Every Friday from 6:45 pm to 7:45 pm, Inuvik youth are given exclusive access to free ice time at the Roy “Sugloo” Ipana Arena in the Midnight Sun Complex, all thanks to the Inuvik Youth Centre’s skate program.
Matthew Skinner, the centre coordinator for the Inuvik Youth Centre, created the program last October to allow local youth to practice their skating or to play hockey in a safe and welcoming environment.
“They love it. They say it’s a good way to practice their skills,” Skinner said. “If they’re in minor hockey, they have to do what the coaches tell them to do, but here they’re free to do whatever they want.”
Some of the kids aren’t able to play minor hockey, so he said that centre’s skate night gives those youth the opportunity to engage in the sport.
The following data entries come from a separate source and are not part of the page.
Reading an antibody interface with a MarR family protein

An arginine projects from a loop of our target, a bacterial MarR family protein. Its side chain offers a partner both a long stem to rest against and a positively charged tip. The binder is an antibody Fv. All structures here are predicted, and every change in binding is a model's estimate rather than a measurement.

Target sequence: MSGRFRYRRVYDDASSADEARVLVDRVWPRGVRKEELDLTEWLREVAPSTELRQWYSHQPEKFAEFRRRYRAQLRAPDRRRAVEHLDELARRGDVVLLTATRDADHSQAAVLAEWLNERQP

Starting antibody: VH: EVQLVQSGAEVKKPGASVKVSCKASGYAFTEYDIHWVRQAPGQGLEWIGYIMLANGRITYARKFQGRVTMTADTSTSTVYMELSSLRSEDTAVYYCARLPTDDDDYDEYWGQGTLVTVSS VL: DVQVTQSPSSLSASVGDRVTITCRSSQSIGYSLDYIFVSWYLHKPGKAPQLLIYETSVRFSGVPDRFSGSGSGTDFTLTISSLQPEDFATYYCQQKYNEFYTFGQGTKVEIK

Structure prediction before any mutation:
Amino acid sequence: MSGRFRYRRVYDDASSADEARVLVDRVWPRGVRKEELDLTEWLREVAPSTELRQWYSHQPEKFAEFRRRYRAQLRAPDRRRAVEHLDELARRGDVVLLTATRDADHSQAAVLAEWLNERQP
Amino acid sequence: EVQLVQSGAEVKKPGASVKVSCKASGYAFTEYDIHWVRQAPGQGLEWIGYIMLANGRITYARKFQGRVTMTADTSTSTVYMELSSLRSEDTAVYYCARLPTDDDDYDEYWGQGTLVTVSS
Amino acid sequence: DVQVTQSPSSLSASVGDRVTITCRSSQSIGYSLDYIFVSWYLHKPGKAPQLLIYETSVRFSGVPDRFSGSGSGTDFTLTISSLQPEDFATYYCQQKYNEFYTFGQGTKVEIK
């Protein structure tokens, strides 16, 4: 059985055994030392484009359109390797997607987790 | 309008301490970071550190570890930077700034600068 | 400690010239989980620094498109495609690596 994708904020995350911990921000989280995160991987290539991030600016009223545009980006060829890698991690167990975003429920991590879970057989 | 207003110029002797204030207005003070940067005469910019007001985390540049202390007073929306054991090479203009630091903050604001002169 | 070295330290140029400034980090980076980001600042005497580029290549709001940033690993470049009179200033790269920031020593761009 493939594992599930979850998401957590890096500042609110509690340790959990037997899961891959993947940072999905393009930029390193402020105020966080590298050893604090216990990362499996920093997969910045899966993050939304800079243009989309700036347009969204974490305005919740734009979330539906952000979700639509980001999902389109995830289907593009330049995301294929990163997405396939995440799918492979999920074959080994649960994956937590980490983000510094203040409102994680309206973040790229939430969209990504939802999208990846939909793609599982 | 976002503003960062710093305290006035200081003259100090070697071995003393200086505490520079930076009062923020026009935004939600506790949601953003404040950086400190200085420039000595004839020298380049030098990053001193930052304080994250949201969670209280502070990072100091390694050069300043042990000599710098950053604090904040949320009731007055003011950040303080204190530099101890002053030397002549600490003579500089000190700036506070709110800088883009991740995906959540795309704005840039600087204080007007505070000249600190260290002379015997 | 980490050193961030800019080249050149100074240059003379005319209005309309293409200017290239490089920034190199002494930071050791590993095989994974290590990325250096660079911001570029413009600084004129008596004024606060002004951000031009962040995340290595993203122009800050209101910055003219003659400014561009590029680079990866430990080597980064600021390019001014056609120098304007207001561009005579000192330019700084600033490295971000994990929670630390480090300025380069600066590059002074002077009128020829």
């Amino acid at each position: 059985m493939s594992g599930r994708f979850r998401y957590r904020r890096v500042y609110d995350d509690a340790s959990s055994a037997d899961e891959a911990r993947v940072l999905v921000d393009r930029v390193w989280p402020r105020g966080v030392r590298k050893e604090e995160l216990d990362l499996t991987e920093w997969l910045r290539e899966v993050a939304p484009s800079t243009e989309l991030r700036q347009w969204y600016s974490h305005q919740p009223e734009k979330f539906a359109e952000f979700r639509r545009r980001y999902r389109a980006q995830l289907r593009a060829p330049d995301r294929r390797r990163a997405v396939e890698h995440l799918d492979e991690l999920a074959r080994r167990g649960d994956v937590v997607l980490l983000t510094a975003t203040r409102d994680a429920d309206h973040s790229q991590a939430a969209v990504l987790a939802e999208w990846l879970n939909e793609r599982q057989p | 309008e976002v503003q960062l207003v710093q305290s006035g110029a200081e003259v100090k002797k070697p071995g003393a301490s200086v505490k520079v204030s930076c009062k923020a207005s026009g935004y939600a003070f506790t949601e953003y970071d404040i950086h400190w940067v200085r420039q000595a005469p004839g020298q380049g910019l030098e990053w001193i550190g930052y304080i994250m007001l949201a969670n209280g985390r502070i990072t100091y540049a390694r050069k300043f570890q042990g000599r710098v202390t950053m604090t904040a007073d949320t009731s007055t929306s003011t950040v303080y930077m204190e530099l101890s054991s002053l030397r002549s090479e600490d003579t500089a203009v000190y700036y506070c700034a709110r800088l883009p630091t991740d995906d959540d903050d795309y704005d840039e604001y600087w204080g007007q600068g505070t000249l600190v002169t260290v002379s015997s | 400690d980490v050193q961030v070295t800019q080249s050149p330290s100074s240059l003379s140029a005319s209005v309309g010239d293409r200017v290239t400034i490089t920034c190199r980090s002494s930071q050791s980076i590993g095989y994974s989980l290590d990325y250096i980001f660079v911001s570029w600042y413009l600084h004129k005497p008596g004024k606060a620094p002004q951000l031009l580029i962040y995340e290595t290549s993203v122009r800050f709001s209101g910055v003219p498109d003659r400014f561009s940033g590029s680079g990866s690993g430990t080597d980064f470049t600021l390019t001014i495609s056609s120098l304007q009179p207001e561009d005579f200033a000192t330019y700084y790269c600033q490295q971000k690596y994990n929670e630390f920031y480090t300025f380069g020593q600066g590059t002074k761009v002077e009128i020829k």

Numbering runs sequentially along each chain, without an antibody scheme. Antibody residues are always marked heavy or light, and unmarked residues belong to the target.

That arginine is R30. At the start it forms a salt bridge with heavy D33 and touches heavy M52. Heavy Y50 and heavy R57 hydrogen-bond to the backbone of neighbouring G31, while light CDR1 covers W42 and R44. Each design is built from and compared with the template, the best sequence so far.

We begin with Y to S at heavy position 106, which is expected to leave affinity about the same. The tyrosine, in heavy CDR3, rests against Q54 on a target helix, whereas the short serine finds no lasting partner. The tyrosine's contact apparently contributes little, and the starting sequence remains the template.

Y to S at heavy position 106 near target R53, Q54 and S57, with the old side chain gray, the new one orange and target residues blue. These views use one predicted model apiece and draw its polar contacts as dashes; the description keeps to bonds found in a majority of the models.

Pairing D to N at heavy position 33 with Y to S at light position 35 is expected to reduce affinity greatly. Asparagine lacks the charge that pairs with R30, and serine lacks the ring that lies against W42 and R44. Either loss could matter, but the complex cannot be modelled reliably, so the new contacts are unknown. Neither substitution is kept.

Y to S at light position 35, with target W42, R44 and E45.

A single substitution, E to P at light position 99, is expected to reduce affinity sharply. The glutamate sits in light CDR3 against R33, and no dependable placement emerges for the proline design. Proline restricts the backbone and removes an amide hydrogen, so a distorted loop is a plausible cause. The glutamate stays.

“Just knowing that you’re allowing someone who may not have an opportunity to actually have the opportunity to play the sport and see the smile on their face after just feels good inside,” he said. “It’s a great feeling overall.”
An average of 20 kids from the ages of 10 to 12 show up to the skate, but there are often times where more than 30 youth come out to the arena. Following the skate, the youth are served free homemade pizza from the centre.
“They want it to happen more. If it’s cancelled for tournaments and stuff like that, they get pretty upset with me,” he said.
He added that the program’s success is all due to the town’s love for hockey, as the youth “eat, breathe, sleep hockey,” he said.
“At the youth centre, I buy tape and let them tape their sticks and it’s just continuous taping. I talked to a guy down south and he said kids don’t do that anymore,” he said. “But here, they tape their sticks. They’re always asking to see your stick. They love it.”
Skinner, who has been working with the centre since last February, said he wanted to create more programs to draw in a greater variety of youth from all over the community.
“I want to get rid of that stigma that it’s just bad kids that go there. It’s for all youth and everybody’s welcome,” he said.
When growing up in Inuvik, he said that it was the youth workers who were always giving him opportunities, and now he wants to do the same for the youth of today.
“The work at the youth centre is kind of exactly what I wanted to do,” he said. “I wanted to be working with youth and the recreational field, so this is perfect for me.”
Skinner hopes the youth continue to enjoy the programming that the centre has to offer, and that they realize they are always welcome within the centre’s walls.
“I’m here for the youth. In my eyes that’s all that matters, how the youth are,” he said. “If they’re enjoying it, then I’m happy.”